START STUDY MATERIAL

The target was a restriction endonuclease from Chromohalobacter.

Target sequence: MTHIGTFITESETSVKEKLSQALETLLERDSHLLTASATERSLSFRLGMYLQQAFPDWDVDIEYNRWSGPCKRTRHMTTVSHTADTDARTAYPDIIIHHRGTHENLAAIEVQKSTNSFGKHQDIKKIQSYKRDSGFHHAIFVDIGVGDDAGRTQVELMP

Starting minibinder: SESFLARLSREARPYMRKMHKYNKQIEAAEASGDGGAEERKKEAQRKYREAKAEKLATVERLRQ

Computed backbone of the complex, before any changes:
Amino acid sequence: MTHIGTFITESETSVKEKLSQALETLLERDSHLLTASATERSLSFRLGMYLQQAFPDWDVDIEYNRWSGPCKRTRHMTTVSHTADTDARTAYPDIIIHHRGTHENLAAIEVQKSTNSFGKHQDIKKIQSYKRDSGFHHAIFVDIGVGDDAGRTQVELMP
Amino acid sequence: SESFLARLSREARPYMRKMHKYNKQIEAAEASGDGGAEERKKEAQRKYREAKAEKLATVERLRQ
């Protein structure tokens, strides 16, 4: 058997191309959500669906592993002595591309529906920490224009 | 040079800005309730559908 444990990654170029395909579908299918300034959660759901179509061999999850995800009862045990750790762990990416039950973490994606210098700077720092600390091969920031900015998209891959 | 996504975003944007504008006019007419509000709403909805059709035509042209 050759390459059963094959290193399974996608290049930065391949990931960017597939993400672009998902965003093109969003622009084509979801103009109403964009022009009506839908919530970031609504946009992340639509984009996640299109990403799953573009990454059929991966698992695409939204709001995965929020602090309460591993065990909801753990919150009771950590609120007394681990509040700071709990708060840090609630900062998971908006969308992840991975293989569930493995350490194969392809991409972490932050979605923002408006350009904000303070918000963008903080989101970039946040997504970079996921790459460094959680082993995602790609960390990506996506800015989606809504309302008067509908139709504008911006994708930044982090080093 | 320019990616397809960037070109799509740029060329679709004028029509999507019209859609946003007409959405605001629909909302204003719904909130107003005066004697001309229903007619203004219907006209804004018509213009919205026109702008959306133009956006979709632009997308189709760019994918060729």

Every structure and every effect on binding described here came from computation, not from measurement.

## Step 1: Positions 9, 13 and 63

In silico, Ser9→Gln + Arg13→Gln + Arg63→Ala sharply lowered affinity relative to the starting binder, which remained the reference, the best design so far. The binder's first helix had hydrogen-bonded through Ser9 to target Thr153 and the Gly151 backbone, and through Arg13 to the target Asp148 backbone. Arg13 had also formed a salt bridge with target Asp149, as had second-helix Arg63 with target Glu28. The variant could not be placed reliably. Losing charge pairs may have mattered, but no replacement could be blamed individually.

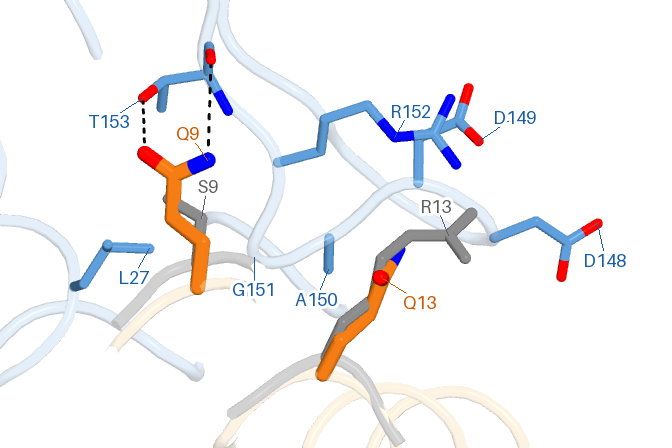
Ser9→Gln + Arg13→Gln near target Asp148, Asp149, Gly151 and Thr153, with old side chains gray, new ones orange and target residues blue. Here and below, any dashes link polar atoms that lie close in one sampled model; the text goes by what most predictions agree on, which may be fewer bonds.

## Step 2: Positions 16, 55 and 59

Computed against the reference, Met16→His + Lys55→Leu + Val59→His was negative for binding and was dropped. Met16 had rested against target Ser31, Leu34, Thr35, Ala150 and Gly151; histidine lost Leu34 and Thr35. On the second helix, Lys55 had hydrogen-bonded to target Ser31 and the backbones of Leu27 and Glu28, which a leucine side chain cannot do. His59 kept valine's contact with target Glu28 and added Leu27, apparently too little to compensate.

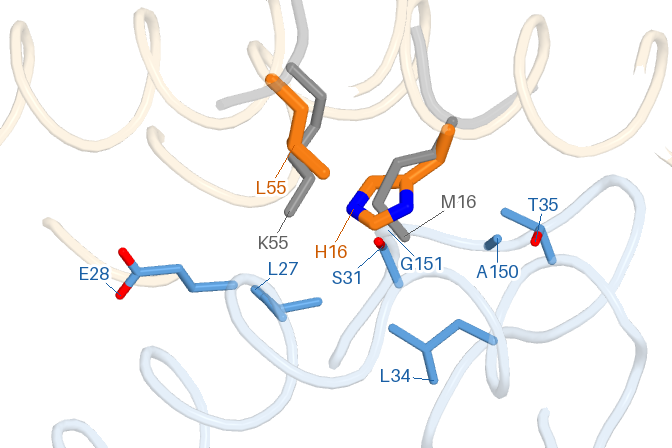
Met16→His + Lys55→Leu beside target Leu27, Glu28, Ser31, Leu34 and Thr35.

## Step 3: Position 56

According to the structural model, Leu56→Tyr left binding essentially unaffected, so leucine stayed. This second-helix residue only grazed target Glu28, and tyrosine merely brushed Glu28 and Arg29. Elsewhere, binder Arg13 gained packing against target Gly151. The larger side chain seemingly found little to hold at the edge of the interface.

END STUDY MATERIAL

◆ DIRECTIONS FOR THIS TASK ◆
Starting at the line above that holds "Ser9→Gln + Arg13→Gln near", return each line up to and including the one that holds "## Step 3: Position 56", exactly as written, minus any pictures.

◆ EXERCISE SOLUTION ◆
Ser9→Gln + Arg13→Gln near target Asp148, Asp149, Gly151 and Thr153, with old side chains gray, new ones orange and target residues blue. Here and below, any dashes link polar atoms that lie close in one sampled model; the text goes by what most predictions agree on, which may be fewer bonds.

## Step 2: Positions 16, 55 and 59

Computed against the reference, Met16→His + Lys55→Leu + Val59→His was negative for binding and was dropped. Met16 had rested against target Ser31, Leu34, Thr35, Ala150 and Gly151; histidine lost Leu34 and Thr35. On the second helix, Lys55 had hydrogen-bonded to target Ser31 and the backbones of Leu27 and Glu28, which a leucine side chain cannot do. His59 kept valine's contact with target Glu28 and added Leu27, apparently too little to compensate.

Met16→His + Lys55→Leu beside target Leu27, Glu28, Ser31, Leu34 and Thr35.

## Step 3: Position 56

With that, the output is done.